The Greens/EFA group in the European Parliament had taken the initiative to invite a group of young activists to the European Parliament together with S&D and GUE. The resolution on the climate debate will be voted on Thursday, a day before global climate strikes and protests.
Bas Eickhout, climate spokesperson of the Greens/EFA group and leading candidate of the European Greens for the European elections comments:
"More and more young people are getting tired of politicians that have nice words for them but don’t take action against climate change. In the last weeks of this parliamentary term we need to take bold steps to get serious on climate protection. We must raise our emission reduction targets to net zero by 2050, and beyond 55% by 2030. EU Member States must commit to strong reduction targets before the UN global climate summit in September.

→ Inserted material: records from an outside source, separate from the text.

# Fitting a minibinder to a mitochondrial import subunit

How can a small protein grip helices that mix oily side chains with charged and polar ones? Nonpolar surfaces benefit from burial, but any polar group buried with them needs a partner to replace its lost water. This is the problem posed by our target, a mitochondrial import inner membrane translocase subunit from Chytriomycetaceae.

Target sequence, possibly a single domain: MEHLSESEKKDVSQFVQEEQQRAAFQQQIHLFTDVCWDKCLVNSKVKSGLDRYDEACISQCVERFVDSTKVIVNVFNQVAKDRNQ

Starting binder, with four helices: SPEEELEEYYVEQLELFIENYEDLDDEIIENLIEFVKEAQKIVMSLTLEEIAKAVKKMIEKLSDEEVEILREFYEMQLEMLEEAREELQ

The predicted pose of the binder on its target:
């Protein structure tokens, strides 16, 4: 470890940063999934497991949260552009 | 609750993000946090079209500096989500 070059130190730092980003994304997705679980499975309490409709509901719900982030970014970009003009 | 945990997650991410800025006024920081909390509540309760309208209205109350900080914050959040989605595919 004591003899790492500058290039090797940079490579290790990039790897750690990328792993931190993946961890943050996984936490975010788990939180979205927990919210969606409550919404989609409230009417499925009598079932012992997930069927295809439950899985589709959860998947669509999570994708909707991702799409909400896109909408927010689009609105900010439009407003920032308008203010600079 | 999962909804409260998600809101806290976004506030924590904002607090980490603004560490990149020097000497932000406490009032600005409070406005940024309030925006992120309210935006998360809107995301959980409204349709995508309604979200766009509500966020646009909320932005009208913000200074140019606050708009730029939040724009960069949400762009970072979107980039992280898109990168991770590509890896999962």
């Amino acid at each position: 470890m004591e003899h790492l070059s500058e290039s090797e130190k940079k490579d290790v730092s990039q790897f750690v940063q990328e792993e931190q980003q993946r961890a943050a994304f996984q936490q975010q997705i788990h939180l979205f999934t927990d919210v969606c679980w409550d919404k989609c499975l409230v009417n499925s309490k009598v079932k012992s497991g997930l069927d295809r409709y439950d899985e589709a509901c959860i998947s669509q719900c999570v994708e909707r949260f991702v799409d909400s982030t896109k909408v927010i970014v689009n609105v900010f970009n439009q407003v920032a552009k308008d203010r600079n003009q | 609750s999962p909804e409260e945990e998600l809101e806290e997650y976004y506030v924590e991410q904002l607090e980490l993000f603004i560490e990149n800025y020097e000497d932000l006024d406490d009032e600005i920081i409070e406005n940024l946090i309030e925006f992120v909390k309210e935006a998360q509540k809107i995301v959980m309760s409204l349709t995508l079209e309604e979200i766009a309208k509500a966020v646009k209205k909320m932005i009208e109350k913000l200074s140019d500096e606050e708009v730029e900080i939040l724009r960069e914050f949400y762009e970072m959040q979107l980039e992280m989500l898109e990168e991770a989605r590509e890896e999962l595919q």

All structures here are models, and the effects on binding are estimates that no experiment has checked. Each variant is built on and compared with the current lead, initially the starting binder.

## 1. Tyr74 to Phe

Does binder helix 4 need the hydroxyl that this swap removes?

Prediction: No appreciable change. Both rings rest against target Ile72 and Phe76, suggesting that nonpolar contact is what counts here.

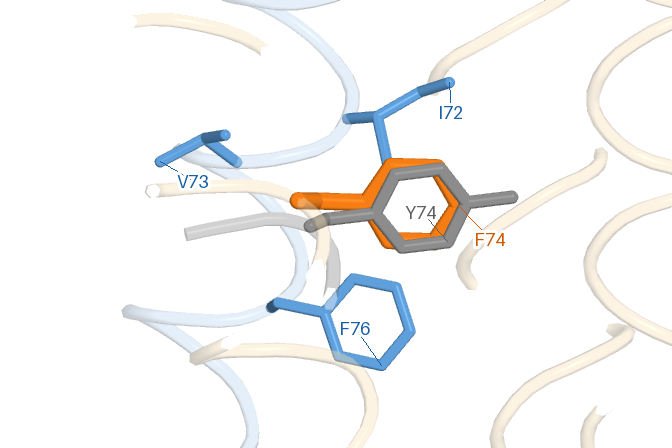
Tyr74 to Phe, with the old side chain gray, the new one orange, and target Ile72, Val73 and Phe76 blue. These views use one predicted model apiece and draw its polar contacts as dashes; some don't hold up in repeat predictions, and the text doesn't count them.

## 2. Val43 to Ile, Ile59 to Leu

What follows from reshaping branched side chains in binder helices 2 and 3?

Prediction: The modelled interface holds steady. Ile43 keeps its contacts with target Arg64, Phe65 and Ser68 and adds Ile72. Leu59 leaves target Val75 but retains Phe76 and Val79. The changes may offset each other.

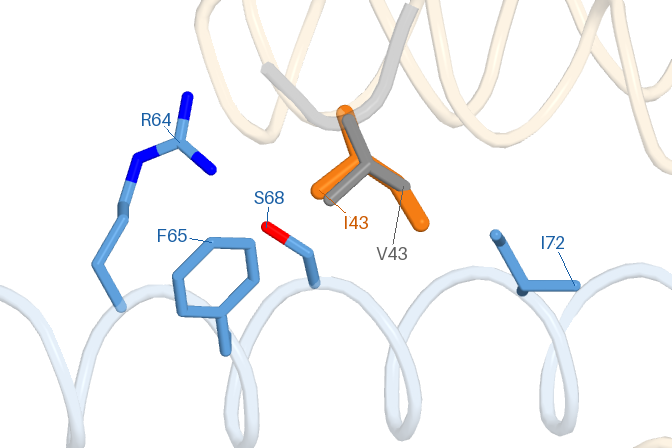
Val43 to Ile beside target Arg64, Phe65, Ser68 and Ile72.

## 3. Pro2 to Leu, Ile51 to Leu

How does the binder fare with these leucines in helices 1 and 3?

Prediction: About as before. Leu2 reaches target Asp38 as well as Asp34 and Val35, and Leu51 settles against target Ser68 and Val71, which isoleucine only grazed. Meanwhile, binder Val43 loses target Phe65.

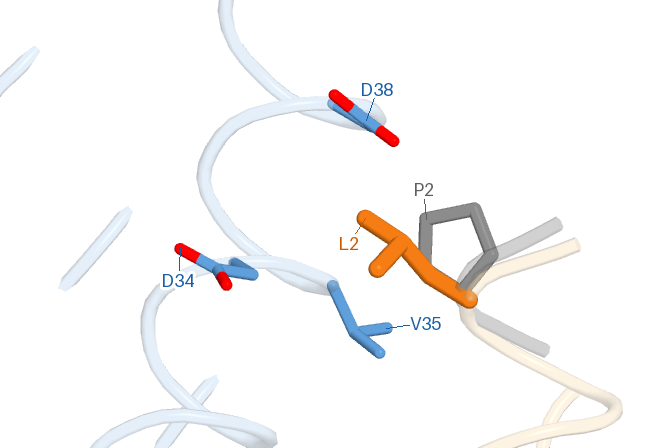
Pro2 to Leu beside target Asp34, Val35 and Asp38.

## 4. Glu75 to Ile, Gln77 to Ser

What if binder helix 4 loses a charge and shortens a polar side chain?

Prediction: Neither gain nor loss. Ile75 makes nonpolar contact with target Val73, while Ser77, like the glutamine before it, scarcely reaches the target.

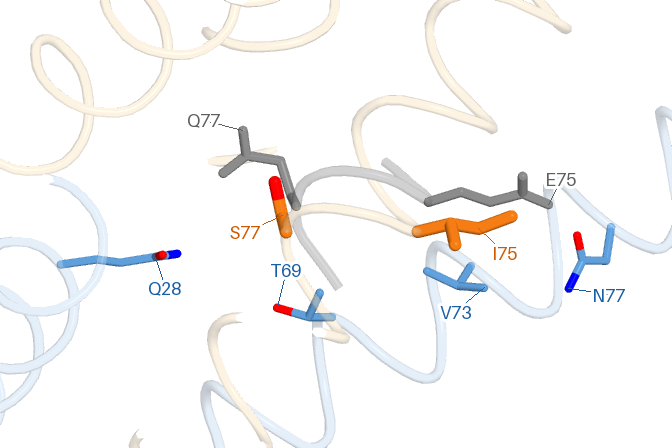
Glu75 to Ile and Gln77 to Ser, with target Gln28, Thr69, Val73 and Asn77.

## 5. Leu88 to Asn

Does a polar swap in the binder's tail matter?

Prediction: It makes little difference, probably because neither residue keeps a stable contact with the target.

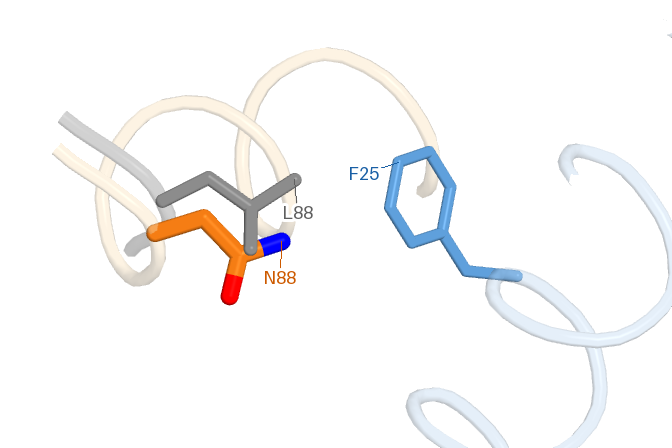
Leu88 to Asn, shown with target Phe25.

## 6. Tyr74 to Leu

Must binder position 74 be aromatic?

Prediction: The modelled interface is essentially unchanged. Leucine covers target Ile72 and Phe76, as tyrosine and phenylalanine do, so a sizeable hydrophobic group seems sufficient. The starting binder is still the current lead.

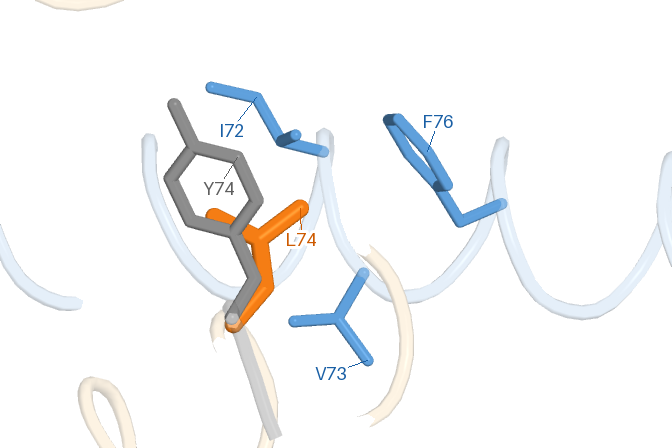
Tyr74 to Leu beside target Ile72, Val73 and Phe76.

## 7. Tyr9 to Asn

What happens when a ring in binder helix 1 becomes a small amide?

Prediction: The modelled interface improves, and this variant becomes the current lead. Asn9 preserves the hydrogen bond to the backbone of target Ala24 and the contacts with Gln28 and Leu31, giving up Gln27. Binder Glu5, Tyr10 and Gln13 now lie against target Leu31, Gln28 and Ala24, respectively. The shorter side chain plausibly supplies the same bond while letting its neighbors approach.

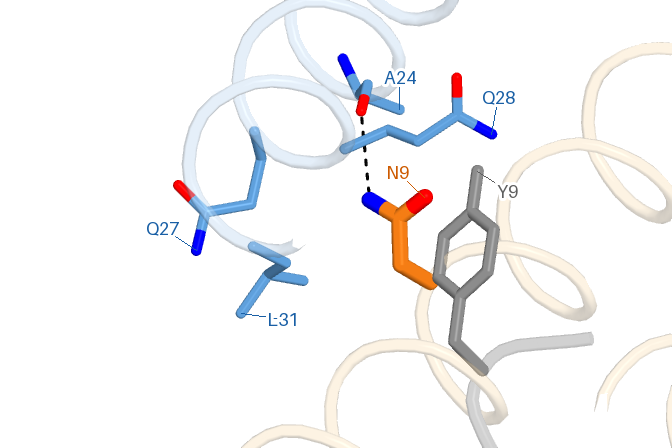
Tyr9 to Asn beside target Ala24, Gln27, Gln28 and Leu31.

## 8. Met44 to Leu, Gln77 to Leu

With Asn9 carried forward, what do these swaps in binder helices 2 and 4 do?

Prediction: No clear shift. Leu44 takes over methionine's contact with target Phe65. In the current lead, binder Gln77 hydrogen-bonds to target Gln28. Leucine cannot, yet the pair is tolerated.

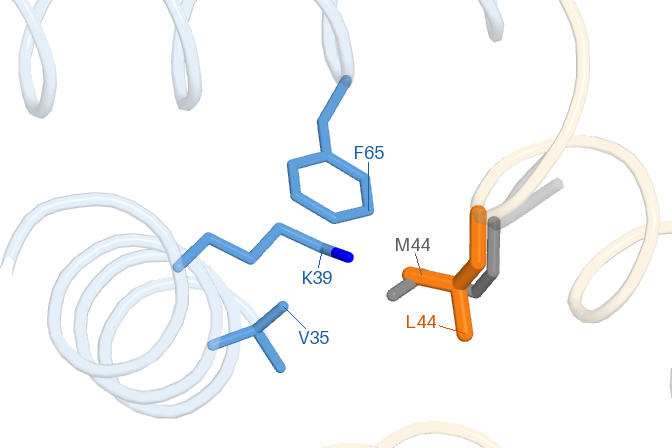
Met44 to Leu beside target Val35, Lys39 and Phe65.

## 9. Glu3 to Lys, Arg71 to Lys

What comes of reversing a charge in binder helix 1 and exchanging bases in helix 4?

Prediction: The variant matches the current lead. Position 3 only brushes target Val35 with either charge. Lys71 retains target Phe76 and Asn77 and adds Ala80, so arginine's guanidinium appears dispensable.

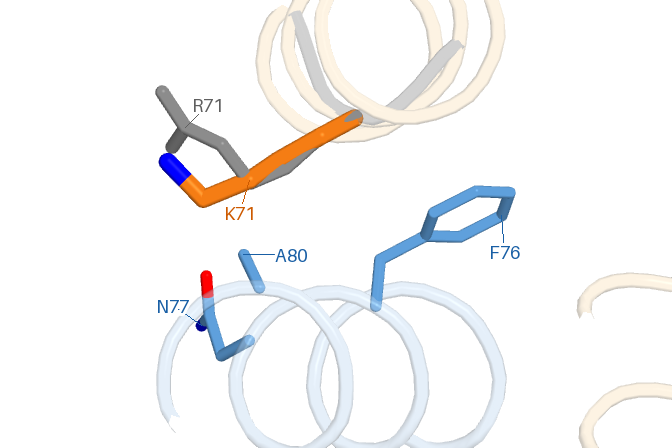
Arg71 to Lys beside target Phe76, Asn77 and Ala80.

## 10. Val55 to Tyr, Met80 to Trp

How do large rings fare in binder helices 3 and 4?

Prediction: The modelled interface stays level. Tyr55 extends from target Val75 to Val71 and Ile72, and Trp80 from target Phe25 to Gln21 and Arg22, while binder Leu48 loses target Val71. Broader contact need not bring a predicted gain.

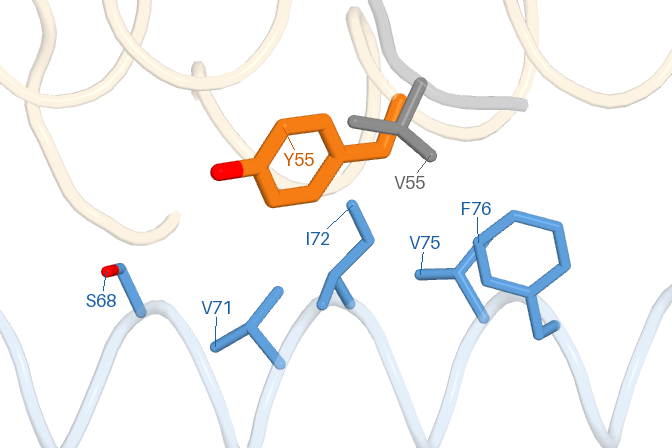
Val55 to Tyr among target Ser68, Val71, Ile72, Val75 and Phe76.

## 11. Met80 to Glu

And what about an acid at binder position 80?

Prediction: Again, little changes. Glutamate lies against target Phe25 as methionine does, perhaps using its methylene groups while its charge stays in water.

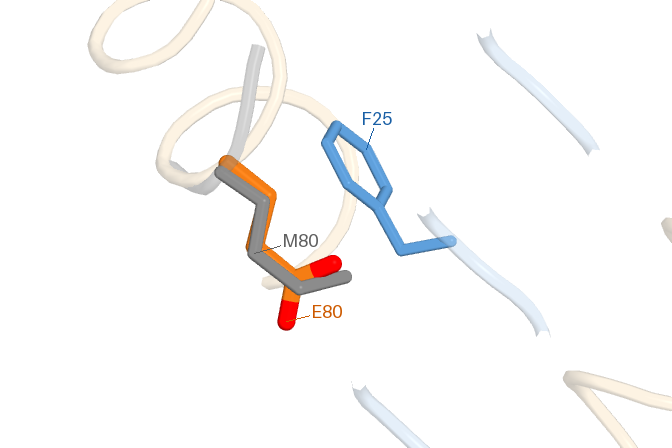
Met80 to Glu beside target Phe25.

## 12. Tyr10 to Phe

"We can rapidly transition to a green economy and gain from the innovation, sustainable investment and jobs that it will bring. We have no excuses not to become the world's leader in transitioning our cities, economies, financial system and infrastructure to sustainable and green alternatives. The transport and agriculture sectors must play their part in the transition to climate-friendly economy.
"The EU and Member States must completely divest from fossil fuels and massively invest in sustainable transport, renewable energy and resource efficiency.
"Conservative MEPs in particular must stop consistently putting the lobby interests of the fossil fuels, finance and automotive industries before the needs of citizens and the planet. We have no time left to limit global warming to 1.5c, as proposed by the IPCC."